(Data items)
:::::
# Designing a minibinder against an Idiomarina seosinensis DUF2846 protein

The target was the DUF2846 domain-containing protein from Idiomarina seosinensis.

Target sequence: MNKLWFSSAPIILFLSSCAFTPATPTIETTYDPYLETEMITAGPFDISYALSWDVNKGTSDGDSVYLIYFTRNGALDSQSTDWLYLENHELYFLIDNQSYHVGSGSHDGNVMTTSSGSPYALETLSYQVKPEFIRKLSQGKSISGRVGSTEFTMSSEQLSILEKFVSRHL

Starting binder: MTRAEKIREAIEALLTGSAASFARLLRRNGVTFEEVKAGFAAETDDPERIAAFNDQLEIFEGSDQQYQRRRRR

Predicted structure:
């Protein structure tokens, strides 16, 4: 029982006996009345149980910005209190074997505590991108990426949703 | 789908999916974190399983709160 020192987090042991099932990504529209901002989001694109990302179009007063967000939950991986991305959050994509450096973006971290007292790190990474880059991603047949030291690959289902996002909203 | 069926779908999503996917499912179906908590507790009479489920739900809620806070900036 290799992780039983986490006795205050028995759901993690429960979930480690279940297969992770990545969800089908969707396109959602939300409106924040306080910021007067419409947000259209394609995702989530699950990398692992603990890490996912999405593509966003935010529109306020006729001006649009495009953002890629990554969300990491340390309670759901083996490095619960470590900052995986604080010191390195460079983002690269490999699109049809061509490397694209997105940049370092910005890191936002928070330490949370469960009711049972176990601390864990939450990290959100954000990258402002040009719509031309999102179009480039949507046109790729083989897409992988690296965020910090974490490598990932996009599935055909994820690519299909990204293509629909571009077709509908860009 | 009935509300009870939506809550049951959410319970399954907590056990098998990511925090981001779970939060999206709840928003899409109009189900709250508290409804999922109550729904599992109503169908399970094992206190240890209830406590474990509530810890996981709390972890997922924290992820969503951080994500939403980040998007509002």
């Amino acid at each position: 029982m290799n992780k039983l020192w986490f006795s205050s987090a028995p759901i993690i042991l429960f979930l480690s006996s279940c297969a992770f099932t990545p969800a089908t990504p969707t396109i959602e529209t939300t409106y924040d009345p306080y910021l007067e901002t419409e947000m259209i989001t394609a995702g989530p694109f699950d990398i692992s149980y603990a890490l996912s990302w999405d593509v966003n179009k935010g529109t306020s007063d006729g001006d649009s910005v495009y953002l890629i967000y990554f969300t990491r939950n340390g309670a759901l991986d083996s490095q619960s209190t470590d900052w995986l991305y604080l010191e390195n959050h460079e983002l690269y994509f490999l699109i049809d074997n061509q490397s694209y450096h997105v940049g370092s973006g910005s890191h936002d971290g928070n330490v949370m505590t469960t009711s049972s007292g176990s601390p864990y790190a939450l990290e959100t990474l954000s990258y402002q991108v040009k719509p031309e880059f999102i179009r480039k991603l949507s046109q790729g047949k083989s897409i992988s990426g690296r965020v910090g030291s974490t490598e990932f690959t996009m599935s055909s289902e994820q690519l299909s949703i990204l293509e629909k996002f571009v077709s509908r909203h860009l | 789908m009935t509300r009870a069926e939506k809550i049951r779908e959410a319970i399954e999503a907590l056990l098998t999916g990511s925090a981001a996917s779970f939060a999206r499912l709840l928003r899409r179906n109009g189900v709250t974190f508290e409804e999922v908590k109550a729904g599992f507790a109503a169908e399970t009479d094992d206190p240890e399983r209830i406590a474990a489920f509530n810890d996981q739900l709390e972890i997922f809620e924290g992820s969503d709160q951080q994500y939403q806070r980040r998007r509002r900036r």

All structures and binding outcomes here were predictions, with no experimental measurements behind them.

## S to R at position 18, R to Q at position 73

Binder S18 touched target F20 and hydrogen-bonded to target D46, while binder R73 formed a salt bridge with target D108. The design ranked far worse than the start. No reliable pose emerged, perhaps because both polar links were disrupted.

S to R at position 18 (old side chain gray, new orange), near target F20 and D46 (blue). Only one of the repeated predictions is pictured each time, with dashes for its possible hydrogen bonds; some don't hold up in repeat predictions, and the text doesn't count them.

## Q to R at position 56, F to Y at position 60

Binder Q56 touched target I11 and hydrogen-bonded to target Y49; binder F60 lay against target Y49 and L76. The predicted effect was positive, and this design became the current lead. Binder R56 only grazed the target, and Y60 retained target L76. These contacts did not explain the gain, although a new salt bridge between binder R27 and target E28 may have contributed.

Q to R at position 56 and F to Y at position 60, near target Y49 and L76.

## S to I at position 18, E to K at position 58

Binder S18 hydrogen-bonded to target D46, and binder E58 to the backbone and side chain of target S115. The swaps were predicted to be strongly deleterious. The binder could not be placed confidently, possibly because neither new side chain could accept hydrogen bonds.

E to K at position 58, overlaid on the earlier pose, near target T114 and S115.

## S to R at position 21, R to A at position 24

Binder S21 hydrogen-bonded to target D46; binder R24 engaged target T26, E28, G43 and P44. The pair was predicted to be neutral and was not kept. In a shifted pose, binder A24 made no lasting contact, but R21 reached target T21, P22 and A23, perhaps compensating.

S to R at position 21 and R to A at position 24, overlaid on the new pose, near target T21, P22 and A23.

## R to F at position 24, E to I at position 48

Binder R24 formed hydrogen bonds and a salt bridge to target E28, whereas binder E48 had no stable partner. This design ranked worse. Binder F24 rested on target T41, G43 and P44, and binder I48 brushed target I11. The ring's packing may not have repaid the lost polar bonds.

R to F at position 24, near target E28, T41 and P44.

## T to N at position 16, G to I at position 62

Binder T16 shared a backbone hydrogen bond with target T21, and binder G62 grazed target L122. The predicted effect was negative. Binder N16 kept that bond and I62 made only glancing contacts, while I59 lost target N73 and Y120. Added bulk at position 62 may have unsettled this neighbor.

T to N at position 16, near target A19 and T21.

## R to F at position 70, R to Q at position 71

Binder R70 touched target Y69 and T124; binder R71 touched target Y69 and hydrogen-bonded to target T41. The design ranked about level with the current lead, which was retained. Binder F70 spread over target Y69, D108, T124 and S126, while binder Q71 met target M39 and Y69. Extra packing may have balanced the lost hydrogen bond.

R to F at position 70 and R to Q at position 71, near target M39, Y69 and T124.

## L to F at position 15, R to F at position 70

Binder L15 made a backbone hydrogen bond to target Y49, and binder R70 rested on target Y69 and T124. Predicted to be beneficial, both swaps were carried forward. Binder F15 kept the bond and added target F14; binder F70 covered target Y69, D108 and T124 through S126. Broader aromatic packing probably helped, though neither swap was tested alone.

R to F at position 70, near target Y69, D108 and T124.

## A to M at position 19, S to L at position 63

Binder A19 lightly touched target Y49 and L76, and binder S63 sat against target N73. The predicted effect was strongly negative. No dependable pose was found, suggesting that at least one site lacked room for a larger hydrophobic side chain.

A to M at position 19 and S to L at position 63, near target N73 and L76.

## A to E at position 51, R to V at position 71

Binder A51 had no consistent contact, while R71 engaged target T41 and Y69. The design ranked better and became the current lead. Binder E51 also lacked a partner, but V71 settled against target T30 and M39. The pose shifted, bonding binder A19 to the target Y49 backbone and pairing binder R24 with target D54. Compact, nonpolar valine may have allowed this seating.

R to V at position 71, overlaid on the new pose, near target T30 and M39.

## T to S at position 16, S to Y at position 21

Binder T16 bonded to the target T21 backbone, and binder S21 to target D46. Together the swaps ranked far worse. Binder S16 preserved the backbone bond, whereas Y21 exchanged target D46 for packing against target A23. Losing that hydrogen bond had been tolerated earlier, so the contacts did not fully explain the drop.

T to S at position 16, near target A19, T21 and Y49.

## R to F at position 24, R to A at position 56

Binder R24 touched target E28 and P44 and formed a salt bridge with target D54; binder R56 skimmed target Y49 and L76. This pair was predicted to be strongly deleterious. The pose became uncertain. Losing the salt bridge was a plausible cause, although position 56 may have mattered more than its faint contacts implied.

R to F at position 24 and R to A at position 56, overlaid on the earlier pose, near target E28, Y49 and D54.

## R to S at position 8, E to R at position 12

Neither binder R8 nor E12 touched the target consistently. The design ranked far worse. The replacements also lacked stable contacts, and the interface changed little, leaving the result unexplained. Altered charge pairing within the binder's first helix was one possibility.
:::::
§ INSTRUCTIONS TO FOLLOW
From the records above, transcribe exactly the run of lines that opens with the line holding "R to F at position 70, near" and closes with the line holding "## A to M at", both included.

§ WRITTEN SOLUTION
R to F at position 70, near target Y69, D108 and T124.

## A to M at position 19, S to L at position 63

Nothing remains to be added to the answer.